Three subquestions arise just from the lead. First, this is the administration's solution to the spike in terrorist incidents, the Taliban's resurgence in Afghanistan, and the politico-military deterioration in Iraq - to retool the slogan?

Second, the White House and the Pentagon are just now coming around to the idea that the struggle is as much ideological as military? This wasn't obvious, say, three or four years ago?

Apparently not.

... It took four years for the president of the United States to realize that fighting terrorism has a political component? It took six months for his senior advisers to retool a slogan? We are witnessing that rare occasion when the phrase "I don't know whether to laugh or cry" can be uttered without lapsing into cliché.
But what really gets to Kaplan the comment from Steven Hadley that they were basically looking for an alternative to gloom - a positive alternative. In short? A happier acronym.

And they got it:
Look at the first letters of Global War on Terrorism. GWOT. What does that mean; how is it pronounced? Gwot? Too frivolously rowdy, like a fight scene in a Marvel comic book (Bam! Pfooff! Gwot!). Gee-wot? Sounds like a garbled question (Gee what?).

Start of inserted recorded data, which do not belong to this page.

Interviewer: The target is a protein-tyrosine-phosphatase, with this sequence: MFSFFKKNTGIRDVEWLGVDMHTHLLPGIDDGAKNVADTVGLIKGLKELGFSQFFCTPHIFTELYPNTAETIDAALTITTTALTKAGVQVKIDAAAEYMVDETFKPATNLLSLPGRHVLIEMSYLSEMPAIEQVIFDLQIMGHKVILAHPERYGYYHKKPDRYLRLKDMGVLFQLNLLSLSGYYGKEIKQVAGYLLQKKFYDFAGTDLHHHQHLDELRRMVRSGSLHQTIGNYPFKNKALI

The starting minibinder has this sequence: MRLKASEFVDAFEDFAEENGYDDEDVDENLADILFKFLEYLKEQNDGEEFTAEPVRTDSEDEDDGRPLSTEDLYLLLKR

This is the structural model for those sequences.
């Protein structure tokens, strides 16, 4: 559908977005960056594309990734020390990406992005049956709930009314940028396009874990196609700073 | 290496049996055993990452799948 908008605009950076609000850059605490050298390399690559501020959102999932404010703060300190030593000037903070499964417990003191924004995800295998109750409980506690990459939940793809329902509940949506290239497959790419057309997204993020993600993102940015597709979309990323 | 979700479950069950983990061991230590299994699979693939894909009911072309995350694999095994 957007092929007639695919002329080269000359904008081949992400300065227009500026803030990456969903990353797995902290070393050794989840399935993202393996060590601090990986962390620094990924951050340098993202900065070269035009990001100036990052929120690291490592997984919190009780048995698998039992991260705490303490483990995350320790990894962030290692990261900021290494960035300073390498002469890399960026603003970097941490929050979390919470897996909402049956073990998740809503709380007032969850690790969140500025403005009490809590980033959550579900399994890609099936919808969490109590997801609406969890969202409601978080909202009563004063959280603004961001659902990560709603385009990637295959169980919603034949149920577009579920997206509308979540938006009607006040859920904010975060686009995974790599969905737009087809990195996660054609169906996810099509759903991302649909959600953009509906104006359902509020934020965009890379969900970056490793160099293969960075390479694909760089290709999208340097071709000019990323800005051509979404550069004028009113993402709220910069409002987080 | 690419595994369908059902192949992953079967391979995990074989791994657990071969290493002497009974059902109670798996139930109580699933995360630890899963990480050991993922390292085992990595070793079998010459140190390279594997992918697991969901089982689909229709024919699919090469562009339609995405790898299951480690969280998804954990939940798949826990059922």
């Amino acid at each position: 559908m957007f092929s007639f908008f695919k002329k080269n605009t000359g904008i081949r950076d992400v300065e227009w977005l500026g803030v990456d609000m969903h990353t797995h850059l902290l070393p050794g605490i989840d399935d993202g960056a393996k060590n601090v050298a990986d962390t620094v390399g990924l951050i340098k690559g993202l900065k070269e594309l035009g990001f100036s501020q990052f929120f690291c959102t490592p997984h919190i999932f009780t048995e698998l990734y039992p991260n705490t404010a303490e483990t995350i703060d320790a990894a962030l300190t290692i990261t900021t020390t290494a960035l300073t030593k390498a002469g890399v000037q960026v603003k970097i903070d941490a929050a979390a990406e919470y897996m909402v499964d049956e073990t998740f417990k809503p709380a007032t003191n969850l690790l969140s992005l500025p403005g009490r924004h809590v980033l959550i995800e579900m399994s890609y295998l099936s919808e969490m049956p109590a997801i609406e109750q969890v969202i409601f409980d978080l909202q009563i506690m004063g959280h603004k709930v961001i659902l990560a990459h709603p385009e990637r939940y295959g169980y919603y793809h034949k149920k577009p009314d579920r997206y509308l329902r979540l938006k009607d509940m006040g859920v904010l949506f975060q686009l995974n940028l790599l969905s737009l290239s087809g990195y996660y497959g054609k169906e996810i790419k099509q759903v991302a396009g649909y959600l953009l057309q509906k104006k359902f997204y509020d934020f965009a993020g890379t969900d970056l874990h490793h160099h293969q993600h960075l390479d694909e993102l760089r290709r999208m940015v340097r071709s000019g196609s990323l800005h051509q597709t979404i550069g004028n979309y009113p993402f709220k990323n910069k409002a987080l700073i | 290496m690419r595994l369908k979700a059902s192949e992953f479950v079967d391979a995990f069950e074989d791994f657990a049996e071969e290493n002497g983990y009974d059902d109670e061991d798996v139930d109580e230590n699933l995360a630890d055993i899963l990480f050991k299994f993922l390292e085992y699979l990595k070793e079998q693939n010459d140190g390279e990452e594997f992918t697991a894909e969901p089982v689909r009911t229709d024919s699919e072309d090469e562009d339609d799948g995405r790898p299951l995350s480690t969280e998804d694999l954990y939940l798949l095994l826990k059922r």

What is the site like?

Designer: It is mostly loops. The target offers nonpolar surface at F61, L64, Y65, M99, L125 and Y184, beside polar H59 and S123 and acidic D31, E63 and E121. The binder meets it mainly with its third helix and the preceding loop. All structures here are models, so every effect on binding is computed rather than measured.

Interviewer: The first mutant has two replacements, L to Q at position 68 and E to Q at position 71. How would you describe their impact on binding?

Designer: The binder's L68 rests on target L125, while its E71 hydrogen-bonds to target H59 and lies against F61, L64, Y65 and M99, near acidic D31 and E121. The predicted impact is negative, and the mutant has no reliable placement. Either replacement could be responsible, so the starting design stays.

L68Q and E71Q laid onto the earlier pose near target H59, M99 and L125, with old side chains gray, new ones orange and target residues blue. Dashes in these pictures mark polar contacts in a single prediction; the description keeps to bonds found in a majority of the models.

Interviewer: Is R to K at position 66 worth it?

Then look at Global Struggle Against Violent Extremism. Its acronym is GSAVE - i.e., gee-save. We're out to save the world, see, not wage war on it. Or, as national security adviser Stephen Hadley puts it in the Times piece, "We need to dispute both the gloomy vision and offer a positive alternative."
Kaplan goes on to wonder whether Hadley and all the rest of our other top officials really believe this nonsense? The question he asks whether they so enraptured with PR that they think a slogan and a strategy are the same thing - and that retooling the one will transform the other?

It would seem so. Reality is what you make it, and these guys make it.

Remember these guys say things like this -
We're an empire now, and when we act, we create our own reality. And while you're studying that reality - judiciously, as you will - we'll act again, creating other new realities, which you can study too, and that's how things will sort out. We're history's actors... and you, all of you, will be left to just study what we do.
Got it? Change the words and you change the reality.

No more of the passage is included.